*INSTRUCTIONS FOR THE TASK*: Every line in the records below between the one holding "Gln19→Leu with the" and the one holding "## The strands facing the target's Phe22", inclusive, is to be set down exactly; all other lines are to be left out.

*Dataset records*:

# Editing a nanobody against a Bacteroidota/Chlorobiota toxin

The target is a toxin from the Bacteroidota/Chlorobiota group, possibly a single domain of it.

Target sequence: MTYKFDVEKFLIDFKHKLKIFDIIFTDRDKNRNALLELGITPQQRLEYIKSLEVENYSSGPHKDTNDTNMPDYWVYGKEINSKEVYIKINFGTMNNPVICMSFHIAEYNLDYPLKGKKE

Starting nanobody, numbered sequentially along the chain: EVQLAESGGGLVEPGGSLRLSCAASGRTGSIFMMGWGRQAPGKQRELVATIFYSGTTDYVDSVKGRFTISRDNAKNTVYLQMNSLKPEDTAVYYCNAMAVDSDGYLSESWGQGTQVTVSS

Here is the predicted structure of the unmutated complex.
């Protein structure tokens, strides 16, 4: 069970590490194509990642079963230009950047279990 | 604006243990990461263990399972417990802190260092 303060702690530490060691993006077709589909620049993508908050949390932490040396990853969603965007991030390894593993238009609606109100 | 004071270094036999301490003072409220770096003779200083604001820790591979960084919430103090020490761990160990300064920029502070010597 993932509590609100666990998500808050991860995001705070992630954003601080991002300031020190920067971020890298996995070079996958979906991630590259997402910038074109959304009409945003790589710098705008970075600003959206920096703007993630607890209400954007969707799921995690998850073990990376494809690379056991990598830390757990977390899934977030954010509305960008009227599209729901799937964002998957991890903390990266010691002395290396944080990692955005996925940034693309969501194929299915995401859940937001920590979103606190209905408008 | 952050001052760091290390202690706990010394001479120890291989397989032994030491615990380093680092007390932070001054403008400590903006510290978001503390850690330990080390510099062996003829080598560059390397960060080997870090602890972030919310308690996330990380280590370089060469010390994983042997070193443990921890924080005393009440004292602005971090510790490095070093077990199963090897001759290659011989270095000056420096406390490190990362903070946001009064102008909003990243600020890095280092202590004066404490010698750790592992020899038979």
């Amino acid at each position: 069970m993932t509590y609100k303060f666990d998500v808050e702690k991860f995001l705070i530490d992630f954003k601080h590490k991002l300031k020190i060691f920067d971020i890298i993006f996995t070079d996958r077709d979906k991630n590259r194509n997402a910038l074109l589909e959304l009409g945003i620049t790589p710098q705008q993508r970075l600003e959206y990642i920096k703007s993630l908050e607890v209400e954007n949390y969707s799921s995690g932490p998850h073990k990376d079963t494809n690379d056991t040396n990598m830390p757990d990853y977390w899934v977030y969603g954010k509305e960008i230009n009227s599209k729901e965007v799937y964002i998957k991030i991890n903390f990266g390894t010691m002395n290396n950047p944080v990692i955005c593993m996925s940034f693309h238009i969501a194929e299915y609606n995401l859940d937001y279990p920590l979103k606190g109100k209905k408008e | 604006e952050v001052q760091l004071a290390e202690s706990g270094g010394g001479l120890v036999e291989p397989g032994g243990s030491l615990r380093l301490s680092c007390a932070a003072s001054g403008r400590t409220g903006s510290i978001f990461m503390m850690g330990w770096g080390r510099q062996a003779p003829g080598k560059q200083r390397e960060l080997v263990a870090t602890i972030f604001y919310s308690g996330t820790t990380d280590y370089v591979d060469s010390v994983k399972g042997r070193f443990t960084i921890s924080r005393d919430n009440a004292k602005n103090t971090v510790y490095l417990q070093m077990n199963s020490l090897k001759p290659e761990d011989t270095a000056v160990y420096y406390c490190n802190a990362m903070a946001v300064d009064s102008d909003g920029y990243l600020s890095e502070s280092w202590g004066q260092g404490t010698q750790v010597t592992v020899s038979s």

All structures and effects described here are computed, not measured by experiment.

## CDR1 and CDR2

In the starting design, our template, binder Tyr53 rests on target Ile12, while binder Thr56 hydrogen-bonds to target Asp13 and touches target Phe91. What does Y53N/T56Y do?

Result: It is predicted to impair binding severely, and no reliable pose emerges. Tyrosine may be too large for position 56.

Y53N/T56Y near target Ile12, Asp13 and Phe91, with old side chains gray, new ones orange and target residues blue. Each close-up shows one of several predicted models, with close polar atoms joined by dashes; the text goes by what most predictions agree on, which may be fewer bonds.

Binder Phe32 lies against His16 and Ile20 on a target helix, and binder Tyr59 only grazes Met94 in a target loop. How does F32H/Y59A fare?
* * *
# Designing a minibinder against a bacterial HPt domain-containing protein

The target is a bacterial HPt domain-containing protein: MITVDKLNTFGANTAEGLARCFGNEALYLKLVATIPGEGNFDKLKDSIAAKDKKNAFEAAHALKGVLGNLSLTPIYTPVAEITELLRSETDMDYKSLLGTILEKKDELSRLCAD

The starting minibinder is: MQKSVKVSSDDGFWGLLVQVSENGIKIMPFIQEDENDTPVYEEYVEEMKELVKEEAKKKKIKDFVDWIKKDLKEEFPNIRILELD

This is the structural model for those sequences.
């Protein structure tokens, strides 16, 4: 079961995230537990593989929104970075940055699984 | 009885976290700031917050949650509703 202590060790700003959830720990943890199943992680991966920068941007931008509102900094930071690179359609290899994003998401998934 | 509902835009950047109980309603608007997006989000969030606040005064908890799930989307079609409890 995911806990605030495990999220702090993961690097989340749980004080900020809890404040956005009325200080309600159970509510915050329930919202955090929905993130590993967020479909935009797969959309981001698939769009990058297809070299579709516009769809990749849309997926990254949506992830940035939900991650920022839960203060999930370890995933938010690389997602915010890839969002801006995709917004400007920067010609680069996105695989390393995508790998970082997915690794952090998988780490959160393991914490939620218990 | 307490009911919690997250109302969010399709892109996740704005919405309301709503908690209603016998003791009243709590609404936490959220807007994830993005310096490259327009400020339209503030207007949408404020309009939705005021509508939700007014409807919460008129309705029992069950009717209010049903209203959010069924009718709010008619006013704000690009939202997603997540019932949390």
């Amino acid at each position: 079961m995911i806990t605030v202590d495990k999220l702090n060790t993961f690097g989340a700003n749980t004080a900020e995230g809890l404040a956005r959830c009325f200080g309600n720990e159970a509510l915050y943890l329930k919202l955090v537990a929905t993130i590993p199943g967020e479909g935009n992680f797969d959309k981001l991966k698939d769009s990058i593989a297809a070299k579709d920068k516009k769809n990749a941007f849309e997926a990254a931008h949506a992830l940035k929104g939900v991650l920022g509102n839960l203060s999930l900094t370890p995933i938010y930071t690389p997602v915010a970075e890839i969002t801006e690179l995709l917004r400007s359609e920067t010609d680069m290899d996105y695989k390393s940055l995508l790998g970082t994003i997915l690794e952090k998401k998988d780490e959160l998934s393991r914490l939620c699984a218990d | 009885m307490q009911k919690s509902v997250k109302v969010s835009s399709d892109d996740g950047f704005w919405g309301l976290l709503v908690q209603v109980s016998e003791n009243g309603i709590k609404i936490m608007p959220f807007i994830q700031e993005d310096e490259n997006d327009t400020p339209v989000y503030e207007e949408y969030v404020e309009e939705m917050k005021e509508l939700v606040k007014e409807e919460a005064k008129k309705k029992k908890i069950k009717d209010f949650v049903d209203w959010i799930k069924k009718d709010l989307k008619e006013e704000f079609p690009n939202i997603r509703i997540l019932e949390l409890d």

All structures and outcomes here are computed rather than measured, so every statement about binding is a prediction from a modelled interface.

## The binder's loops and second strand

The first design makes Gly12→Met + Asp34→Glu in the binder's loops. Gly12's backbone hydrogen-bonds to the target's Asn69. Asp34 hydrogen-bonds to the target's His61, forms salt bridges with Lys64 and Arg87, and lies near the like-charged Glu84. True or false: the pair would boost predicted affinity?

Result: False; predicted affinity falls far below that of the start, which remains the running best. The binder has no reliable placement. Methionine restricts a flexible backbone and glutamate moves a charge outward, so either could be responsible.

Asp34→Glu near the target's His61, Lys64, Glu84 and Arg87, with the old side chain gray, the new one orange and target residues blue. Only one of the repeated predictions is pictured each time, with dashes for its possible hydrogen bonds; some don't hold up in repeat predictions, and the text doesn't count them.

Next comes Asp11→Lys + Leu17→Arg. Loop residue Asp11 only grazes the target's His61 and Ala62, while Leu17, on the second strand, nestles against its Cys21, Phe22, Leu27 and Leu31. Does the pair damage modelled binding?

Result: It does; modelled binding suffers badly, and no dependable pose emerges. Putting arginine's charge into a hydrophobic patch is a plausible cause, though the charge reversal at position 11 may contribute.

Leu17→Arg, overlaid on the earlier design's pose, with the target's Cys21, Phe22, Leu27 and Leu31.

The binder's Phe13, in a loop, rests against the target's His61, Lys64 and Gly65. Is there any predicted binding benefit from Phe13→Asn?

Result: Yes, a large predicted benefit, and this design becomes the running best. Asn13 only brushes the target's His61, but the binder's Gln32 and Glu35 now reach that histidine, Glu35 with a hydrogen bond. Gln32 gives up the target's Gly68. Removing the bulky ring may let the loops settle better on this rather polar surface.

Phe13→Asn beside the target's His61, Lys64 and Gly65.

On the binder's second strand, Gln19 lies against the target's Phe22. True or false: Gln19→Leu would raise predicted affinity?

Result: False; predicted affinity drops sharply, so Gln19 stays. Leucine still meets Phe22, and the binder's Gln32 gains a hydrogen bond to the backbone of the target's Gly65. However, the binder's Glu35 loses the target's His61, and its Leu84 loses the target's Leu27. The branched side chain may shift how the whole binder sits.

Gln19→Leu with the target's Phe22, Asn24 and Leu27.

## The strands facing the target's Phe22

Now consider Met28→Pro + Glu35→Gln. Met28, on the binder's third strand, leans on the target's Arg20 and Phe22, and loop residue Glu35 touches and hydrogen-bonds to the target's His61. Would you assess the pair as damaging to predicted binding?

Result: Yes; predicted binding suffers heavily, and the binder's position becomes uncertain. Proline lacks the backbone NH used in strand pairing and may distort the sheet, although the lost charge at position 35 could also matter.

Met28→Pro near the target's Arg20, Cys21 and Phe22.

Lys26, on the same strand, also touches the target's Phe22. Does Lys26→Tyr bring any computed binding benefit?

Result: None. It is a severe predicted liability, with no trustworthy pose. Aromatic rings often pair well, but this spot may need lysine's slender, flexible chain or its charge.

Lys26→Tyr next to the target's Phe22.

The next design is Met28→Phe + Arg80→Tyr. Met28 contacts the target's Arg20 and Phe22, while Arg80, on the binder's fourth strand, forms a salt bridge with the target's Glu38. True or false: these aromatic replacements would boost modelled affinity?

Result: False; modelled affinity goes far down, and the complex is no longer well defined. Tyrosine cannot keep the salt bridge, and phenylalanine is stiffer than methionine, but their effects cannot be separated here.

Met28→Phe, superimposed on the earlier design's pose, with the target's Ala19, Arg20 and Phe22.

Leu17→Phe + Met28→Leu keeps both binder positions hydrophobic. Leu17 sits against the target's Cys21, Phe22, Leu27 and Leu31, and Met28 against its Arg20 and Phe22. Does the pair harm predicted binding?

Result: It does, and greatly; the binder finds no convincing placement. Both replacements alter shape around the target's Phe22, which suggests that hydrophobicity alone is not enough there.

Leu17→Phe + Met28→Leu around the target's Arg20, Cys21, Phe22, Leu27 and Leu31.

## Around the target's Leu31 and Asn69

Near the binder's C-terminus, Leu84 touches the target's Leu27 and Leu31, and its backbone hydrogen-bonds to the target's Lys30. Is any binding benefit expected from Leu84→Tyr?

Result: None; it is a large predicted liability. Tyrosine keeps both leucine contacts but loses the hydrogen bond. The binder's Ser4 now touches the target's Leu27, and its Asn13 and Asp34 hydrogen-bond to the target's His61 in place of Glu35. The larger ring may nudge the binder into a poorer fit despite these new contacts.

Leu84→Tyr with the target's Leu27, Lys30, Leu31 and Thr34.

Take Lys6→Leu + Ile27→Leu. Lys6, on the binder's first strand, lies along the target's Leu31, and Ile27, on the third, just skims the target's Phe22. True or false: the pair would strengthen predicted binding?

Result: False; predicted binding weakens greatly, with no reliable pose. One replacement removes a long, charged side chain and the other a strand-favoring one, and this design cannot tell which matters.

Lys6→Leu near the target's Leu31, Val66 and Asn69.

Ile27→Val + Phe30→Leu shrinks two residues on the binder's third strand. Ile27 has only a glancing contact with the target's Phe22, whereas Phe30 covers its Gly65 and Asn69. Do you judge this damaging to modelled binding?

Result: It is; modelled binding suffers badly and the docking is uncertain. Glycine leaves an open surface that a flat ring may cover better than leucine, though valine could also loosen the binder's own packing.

*SOLUTION TO THIS TASK*:
Gln19→Leu with the target's Phe22, Asn24 and Leu27.

## The strands facing the target's Phe22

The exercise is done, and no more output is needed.